2. The infrared remote control unit of claim 1 , wherein the infrared processing unit comprises a power-failure protection unit, the power-failure protection unit configured to save the instructions.
3. The infrared remote control unit of claim 2 , wherein the infrared processing unit comprises a switch control, the switch control configured to selectively connect the lamp to the household power according to the processor.
4. The infrared remote control unit of claim 3 , wherein the switch control comprises a bipolar junction transistor, a resistor, an optical coupler, and a silicon controlled rectifier, a base of the bipolar junction transistor being connected to the processor via the resistor, the collector of the bipolar junction transistor being connected to a cathode of the optical coupler, an anode of the optical coupler being connected to a power supply terminal, a first main terminal of the optical coupler configured to be connected to the live wire of the household power via the lamp, a gate of the silicon controlled rectifier being connected to a second main terminal of the optical coupler, a first terminal of the silicon controlled rectifier configured to be connected to the live wire of the household power via the lamp, a second terminal of the silicon controlled rectifier configured to be connected to the earth wire of the household power.
5. The infrared remote control unit of claim 3 , wherein the infrared processing unit comprises a display, the display comprising a driver and a nixie tube, the driver being connected to the processor and configured to receive control signals from the processor, the nixie tube being connected to the driver and configured to display digitals according to the control signals.

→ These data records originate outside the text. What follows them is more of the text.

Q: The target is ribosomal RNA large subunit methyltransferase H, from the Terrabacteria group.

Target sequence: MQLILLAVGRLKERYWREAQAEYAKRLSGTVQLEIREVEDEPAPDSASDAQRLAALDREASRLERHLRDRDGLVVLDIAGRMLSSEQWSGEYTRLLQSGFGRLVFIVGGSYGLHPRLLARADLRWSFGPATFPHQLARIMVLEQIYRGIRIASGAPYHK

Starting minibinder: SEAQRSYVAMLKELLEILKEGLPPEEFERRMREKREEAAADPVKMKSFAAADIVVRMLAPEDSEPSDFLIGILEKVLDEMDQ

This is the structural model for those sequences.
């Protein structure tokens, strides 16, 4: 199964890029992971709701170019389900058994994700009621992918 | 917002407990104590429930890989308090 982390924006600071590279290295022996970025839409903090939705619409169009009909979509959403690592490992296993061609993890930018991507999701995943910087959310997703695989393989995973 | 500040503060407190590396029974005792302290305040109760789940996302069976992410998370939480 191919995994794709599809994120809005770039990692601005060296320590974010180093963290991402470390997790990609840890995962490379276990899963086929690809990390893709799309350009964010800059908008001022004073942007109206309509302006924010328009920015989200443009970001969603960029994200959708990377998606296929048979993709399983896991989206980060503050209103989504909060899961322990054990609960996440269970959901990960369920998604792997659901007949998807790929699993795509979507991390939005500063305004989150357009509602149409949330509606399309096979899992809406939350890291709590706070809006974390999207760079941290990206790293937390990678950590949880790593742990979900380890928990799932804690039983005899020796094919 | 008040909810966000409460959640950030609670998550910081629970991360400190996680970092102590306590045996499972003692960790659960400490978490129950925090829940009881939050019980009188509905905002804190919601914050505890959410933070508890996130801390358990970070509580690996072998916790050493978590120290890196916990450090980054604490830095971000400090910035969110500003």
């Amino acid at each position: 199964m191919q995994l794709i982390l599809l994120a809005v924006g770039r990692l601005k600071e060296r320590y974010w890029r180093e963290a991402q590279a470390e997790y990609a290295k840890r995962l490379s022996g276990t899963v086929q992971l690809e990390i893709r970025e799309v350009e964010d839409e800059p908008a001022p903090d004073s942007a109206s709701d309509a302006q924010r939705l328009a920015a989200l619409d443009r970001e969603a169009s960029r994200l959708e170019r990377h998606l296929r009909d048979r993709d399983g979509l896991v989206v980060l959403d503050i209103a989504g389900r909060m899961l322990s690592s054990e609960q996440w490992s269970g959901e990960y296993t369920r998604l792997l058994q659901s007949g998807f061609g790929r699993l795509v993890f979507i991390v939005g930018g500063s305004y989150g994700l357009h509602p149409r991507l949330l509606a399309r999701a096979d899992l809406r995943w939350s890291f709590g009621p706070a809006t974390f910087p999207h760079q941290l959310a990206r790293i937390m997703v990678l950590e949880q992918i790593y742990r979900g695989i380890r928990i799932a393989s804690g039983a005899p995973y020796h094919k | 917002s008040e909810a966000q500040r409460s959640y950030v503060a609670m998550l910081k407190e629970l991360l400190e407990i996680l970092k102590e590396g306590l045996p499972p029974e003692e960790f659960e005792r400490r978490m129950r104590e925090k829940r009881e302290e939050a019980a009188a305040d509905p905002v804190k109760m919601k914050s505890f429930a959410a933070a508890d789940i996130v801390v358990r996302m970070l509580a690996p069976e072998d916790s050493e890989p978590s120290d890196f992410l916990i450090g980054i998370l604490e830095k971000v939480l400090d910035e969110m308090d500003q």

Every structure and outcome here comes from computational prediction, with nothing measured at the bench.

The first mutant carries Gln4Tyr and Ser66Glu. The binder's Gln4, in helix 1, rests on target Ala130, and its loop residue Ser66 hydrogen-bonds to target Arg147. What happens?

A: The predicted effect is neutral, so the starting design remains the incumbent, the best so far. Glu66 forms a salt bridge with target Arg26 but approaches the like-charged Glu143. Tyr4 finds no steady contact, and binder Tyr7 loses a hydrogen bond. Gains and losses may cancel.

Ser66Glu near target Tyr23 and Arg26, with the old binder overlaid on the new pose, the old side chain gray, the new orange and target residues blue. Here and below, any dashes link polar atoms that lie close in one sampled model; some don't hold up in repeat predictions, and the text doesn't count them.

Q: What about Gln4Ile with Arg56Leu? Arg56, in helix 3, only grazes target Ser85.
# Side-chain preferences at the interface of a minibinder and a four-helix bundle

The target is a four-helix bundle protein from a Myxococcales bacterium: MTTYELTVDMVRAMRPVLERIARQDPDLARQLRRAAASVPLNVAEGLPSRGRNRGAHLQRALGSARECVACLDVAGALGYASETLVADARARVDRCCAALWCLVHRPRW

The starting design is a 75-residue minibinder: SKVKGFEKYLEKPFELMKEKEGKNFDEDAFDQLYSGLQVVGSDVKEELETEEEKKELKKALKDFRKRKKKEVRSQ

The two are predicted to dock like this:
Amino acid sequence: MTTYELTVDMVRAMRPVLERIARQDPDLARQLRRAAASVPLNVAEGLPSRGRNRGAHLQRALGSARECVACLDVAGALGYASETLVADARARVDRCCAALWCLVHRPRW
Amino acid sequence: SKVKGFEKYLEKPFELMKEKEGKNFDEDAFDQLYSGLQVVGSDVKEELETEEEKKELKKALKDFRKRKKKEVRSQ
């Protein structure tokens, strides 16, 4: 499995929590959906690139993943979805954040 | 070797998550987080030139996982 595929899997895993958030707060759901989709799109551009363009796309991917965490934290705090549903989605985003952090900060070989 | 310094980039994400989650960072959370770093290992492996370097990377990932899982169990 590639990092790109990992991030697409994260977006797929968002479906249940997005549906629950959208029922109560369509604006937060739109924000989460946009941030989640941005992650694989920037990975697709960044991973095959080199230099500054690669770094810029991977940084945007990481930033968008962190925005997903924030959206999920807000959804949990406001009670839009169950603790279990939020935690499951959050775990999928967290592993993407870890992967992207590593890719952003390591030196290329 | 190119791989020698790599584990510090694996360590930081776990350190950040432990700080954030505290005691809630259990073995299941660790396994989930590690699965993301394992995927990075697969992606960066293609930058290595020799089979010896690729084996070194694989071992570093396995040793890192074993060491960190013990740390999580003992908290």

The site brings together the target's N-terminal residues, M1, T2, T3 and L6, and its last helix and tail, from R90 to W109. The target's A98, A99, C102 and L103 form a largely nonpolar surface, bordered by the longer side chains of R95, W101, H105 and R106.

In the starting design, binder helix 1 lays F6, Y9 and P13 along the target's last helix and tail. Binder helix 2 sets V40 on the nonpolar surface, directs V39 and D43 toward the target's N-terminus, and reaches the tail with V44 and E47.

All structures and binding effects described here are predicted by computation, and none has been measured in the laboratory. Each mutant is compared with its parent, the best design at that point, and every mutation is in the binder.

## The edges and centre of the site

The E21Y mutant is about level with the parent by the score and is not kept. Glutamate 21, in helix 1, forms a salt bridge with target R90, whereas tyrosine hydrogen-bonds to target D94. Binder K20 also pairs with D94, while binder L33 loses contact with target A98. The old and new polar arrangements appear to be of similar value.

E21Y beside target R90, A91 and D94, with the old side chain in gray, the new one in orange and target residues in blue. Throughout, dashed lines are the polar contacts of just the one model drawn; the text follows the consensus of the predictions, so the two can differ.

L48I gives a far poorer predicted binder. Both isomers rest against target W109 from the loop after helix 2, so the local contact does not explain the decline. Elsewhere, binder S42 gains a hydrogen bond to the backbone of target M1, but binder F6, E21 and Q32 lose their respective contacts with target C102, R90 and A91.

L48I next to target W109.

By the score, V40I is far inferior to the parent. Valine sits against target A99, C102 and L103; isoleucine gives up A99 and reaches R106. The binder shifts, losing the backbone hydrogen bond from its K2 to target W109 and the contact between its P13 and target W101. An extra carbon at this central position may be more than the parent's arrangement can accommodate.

6. The infrared remote control unit of claim 1 , wherein the infrared remote control comprises a key encoder and a bipolar junction transistor connected to the key encoder, the key encoder being connected to the keypad and configured to activate the infrared light emitting diode to emit the infrared light using the bipolar junction transistor.
7. The infrared remote control unit of claim 6 , wherein a base of the bipolar junction transistor is connected to the key encoder, a collector of the bipolar junction transistor is connected to a cathode of the infrared light emitting diode, and an anode of the infrared light emitting diode is connected to a power supply terminal.
8. The infrared remote control unit of claim 7 , wherein the infrared remote control comprises a clock circuit configured to provide a frequency used for infrared communication.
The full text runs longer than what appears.